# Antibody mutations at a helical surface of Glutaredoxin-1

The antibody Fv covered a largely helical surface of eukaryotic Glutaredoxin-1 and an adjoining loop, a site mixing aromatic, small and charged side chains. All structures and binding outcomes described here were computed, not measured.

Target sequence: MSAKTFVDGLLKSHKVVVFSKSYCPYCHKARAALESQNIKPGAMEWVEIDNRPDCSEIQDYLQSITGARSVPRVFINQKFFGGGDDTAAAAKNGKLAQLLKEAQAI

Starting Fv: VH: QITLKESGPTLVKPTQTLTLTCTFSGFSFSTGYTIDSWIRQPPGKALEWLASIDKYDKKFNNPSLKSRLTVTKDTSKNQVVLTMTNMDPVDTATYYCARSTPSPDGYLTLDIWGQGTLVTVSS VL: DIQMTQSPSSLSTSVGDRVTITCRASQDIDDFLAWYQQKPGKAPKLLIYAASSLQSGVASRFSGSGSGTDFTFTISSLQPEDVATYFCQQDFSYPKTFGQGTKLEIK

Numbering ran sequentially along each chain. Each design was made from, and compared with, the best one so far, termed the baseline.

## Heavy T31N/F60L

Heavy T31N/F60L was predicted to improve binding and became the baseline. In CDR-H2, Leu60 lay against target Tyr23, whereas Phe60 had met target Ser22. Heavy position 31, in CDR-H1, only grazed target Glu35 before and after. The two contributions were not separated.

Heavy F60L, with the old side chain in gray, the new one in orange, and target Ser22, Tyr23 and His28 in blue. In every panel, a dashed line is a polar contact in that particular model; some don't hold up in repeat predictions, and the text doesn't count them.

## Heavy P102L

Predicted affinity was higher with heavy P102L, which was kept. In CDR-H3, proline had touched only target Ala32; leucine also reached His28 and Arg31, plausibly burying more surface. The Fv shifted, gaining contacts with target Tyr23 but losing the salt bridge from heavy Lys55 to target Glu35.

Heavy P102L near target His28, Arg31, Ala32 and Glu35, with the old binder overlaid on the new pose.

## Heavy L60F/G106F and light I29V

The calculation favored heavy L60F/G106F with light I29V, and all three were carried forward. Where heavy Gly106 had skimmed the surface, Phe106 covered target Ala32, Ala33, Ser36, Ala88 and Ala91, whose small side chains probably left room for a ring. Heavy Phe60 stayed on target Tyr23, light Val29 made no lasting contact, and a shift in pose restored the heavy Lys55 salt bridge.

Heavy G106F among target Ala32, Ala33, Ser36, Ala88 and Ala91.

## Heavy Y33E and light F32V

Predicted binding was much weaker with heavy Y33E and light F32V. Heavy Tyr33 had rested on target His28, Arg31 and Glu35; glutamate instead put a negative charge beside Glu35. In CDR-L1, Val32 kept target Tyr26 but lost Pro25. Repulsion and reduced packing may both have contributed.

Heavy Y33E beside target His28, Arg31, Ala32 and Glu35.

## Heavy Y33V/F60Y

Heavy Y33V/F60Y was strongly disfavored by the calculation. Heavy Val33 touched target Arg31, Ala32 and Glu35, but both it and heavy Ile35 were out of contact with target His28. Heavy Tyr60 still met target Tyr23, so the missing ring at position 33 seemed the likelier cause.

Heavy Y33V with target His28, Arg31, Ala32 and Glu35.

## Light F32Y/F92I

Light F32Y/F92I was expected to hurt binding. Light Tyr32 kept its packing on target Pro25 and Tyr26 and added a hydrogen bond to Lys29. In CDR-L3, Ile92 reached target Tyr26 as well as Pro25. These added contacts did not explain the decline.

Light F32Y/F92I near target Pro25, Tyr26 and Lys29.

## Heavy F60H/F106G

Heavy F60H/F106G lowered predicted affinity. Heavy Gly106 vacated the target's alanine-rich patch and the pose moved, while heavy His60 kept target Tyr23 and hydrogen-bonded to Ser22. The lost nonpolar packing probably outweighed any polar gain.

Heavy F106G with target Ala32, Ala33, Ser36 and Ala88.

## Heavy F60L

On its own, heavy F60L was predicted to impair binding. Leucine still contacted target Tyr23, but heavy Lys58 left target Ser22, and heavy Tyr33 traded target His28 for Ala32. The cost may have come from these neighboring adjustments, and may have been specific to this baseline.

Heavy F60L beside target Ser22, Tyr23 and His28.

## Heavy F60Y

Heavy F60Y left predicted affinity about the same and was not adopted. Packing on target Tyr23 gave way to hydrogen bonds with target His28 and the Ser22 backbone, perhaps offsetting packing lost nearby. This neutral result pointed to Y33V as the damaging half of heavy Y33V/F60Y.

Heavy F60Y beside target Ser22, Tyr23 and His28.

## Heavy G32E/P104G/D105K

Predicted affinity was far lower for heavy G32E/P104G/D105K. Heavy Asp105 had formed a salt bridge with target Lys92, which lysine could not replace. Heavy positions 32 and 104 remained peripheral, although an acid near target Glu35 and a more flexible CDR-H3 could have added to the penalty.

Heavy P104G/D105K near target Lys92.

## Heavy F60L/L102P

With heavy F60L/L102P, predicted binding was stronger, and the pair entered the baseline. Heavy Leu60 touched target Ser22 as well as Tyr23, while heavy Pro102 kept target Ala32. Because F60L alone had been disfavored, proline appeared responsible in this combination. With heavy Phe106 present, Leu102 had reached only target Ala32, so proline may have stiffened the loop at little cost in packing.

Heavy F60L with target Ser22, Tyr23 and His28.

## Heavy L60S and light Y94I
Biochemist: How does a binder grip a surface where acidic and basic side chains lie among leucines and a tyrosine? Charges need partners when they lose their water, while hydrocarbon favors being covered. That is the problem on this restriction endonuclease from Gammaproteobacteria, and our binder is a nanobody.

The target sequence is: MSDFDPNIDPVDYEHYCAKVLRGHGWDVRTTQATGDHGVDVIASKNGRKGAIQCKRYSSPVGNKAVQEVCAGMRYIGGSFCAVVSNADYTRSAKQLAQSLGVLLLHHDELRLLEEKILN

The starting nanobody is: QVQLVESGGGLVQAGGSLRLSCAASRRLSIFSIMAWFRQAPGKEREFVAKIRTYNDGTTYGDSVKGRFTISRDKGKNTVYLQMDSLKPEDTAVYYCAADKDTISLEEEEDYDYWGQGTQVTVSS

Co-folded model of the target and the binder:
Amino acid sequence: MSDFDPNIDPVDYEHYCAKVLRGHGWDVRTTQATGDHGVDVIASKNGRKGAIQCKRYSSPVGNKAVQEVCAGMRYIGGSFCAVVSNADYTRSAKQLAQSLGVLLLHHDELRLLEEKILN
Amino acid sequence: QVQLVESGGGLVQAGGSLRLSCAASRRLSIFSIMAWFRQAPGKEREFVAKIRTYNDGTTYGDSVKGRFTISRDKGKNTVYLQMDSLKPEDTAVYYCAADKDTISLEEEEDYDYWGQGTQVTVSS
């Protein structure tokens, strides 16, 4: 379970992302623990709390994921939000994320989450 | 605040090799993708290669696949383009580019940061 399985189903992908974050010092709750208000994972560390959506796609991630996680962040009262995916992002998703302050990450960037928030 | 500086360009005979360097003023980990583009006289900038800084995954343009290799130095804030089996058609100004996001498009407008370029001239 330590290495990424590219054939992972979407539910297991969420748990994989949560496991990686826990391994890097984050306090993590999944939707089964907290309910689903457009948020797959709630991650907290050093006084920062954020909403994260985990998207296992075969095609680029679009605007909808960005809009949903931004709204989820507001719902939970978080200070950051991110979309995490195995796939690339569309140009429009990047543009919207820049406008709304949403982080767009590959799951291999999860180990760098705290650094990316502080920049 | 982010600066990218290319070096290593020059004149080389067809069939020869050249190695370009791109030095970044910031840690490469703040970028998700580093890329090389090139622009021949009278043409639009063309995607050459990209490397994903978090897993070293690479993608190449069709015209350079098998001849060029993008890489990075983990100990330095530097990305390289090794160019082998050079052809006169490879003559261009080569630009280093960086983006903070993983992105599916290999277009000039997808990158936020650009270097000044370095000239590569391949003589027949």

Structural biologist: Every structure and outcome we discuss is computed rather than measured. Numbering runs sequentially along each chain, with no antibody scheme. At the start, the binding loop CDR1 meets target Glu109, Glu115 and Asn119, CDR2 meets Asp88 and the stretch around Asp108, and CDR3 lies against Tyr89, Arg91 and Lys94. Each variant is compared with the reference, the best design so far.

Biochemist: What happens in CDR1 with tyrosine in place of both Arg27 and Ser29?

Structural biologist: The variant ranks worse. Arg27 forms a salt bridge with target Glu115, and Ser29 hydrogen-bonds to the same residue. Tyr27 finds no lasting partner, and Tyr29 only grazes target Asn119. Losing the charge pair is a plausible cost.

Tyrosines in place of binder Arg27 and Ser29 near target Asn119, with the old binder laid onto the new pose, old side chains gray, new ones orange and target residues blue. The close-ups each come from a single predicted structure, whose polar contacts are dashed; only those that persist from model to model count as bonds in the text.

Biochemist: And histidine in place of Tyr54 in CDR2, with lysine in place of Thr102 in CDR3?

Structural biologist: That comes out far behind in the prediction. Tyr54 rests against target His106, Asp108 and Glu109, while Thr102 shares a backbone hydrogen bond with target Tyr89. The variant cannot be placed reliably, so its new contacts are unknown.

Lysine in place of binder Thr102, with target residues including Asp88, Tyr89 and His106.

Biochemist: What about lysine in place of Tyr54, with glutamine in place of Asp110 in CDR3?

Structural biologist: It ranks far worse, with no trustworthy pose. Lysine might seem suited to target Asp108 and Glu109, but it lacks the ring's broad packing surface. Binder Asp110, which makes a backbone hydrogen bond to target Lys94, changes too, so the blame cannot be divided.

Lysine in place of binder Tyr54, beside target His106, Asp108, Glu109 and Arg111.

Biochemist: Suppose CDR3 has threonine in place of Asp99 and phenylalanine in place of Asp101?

○ ○ ○ ○ ○ ○ ○

# Your objective
Where the word "which" shows up in a line of the entries above, copy that line.

# Solution for this problem
Predicted affinity was higher with heavy P102L, which was kept. In CDR-H3, proline had touched only target Ala32; leucine also reached His28 and Arg31, plausibly burying more surface. The Fv shifted, gaining contacts with target Tyr23 but losing the salt bridge from heavy Lys55 to target Glu35.
Predicted affinity was far lower for heavy G32E/P104G/D105K. Heavy Asp105 had formed a salt bridge with target Lys92, which lysine could not replace. Heavy positions 32 and 104 remained peripheral, although an acid near target Glu35 and a more flexible CDR-H3 could have added to the penalty.
Structural biologist: It ranks far worse, with no trustworthy pose. Lysine might seem suited to target Asp108 and Glu109, but it lacks the ring's broad packing surface. Binder Asp110, which makes a backbone hydrogen bond to target Lys94, changes too, so the blame cannot be divided.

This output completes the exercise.